Title: Closing the Gap in Infant Mortality in Mississippi
Author:
Section/SPIG: Maternal and Child Health
Issue Date:
Considerable disparity exists between white and black infant mortality in Mississippi and greatly affects the health of the state. The Closing the Gap on Infant Mortality: African American-Focused Risk Reduction (CTG) program is designed to accelerate the rate of change among black populations and reduce significant disparity in infant mortality related to low birthweight, preterm birth and Sudden Infant Death Syndrome. A combination of medicinal, behavioral, educational, and service system enhancement risk reduction interventions are being implemented in two target areas of the state. Interventions are primarily geared toward eliminating disparities by maximizing access to pregnancy and inter-pregnancy care and examining trends in fetal, infant, and maternal mortality. Implementation activities are under way and preliminary findings will be disseminated as appropriate. Obstacles and barriers to access for Mississippi mothers and infants are being considered.

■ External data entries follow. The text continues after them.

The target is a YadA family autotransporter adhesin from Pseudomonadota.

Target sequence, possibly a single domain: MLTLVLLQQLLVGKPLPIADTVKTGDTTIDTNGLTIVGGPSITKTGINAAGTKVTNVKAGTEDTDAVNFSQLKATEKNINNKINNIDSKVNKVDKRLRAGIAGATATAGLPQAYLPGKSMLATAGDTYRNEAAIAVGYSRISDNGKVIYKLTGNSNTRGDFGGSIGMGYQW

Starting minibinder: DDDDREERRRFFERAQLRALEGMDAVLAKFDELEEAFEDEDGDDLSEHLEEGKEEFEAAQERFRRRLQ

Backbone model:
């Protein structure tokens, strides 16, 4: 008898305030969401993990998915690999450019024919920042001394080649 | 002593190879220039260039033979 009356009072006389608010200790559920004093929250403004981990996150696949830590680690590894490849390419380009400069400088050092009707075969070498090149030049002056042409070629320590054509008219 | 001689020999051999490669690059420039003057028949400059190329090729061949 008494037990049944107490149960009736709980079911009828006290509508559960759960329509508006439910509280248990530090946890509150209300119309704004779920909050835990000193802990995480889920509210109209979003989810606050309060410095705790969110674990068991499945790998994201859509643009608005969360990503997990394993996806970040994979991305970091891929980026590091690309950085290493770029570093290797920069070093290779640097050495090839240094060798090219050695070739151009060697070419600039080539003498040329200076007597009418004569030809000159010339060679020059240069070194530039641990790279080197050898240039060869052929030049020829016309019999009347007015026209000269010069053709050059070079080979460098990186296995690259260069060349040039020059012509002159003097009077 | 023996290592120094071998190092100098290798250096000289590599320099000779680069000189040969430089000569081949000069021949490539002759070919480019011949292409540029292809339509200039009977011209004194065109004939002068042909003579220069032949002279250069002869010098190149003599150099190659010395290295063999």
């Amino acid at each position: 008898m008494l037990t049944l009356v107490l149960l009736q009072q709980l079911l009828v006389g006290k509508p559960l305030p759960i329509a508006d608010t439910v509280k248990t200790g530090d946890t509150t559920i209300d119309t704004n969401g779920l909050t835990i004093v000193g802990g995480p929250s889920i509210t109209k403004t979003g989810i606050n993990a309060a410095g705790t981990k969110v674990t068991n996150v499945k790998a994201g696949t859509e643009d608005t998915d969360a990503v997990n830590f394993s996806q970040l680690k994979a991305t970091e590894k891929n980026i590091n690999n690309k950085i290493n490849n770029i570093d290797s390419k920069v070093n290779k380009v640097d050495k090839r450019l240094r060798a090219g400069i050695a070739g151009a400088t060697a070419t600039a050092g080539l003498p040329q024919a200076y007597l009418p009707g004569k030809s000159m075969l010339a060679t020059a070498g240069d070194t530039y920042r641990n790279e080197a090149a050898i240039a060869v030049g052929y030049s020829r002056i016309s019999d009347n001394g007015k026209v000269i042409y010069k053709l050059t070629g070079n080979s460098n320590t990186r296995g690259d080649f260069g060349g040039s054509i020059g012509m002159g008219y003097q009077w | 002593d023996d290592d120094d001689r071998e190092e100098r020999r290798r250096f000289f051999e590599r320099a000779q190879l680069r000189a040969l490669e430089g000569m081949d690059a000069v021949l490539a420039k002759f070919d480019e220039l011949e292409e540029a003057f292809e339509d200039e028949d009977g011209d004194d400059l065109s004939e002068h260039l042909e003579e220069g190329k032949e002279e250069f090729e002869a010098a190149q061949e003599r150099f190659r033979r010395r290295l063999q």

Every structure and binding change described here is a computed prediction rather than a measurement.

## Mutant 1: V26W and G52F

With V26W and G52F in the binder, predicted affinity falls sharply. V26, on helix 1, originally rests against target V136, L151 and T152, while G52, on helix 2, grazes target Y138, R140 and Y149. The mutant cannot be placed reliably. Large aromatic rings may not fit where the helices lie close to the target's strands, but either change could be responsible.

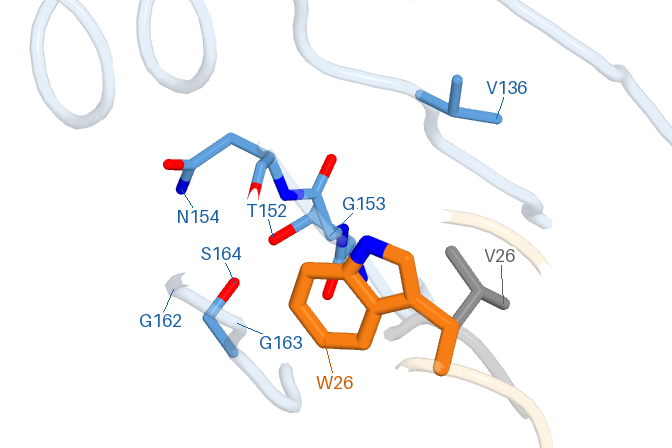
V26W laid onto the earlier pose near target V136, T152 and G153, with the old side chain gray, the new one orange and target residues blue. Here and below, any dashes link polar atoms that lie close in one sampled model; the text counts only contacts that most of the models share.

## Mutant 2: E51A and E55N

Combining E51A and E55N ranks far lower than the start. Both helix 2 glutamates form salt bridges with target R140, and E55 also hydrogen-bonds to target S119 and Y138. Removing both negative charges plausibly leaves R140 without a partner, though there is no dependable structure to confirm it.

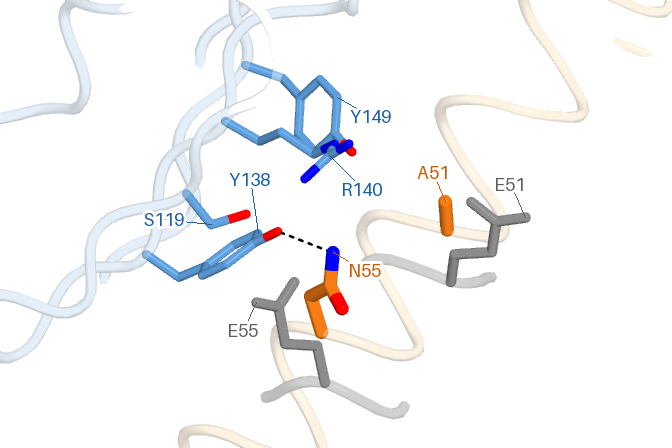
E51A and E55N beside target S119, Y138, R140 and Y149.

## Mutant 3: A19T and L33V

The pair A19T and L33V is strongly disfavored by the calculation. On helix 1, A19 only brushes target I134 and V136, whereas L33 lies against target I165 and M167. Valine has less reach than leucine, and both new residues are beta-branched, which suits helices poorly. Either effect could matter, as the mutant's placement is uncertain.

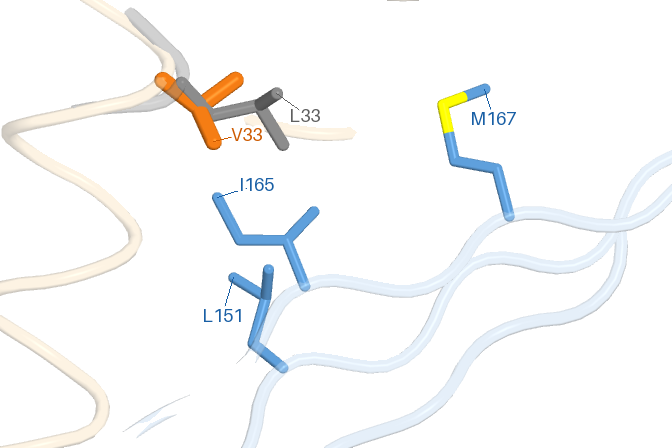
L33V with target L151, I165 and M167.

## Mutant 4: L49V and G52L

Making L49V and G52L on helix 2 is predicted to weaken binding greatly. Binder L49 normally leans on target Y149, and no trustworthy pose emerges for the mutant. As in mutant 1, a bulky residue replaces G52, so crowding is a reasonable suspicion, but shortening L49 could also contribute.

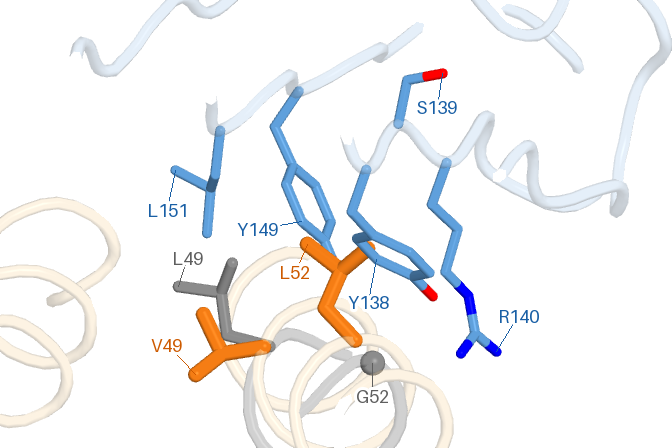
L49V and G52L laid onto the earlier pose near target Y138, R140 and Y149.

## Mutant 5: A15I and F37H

The CTG grant has enabled the Mississippi Department of Health to move to a higher level of intervention involving many partners working together. The grant activities are geared towards identifying and addressing gaps in provisions of care, access to services, and professional education regarding evidence-based practice and protocols. Grant staff convene groups, create appropriate data collection tools, compile and synthesize disparate information, systematically share information with the group, and write up plans of action, including any necessary protocols. In conjunction with the MDH OB/GYN Consultant, grant staff has developed a standardized checklist of evidence-based interventions which influence birth outcomes.
To promote growth and expansion of services and access, the program plans to identify the most promising and feasible activities and support the implementation of those activities in the communities with greatest need. An example of this would be the fetal fibronectin (fFn) test, a laboratory test proven highly predictive of non-imminent preterm birth. A negative test result confirms that 99.9 percent of the time, the mother will not deliver for at least 14 days. Since only a small percentage of women who present with signs of preterm labor actually deliver prematurely, it is important to be able to identify those who do not need expensive hospitalization and treatments to prevent preterm labor, to save hospital costs, prevent waste of Medicaid funds, and eliminate unnecessary use of scarce resources. Triage also provides mothers who are in need of imminent services with better access and more focused and higher quality care. The program has provided this reasonably inexpensive equipment to three hospitals in the Delta, making this service easily accessible to mothers in all five of the Delta pilot counties. Other aspects of the program include the following:
- Service expansion plans include training radiological and obstetrical healthcare professionals in the pilot regions to perform cervical length measurements via ultrasonography.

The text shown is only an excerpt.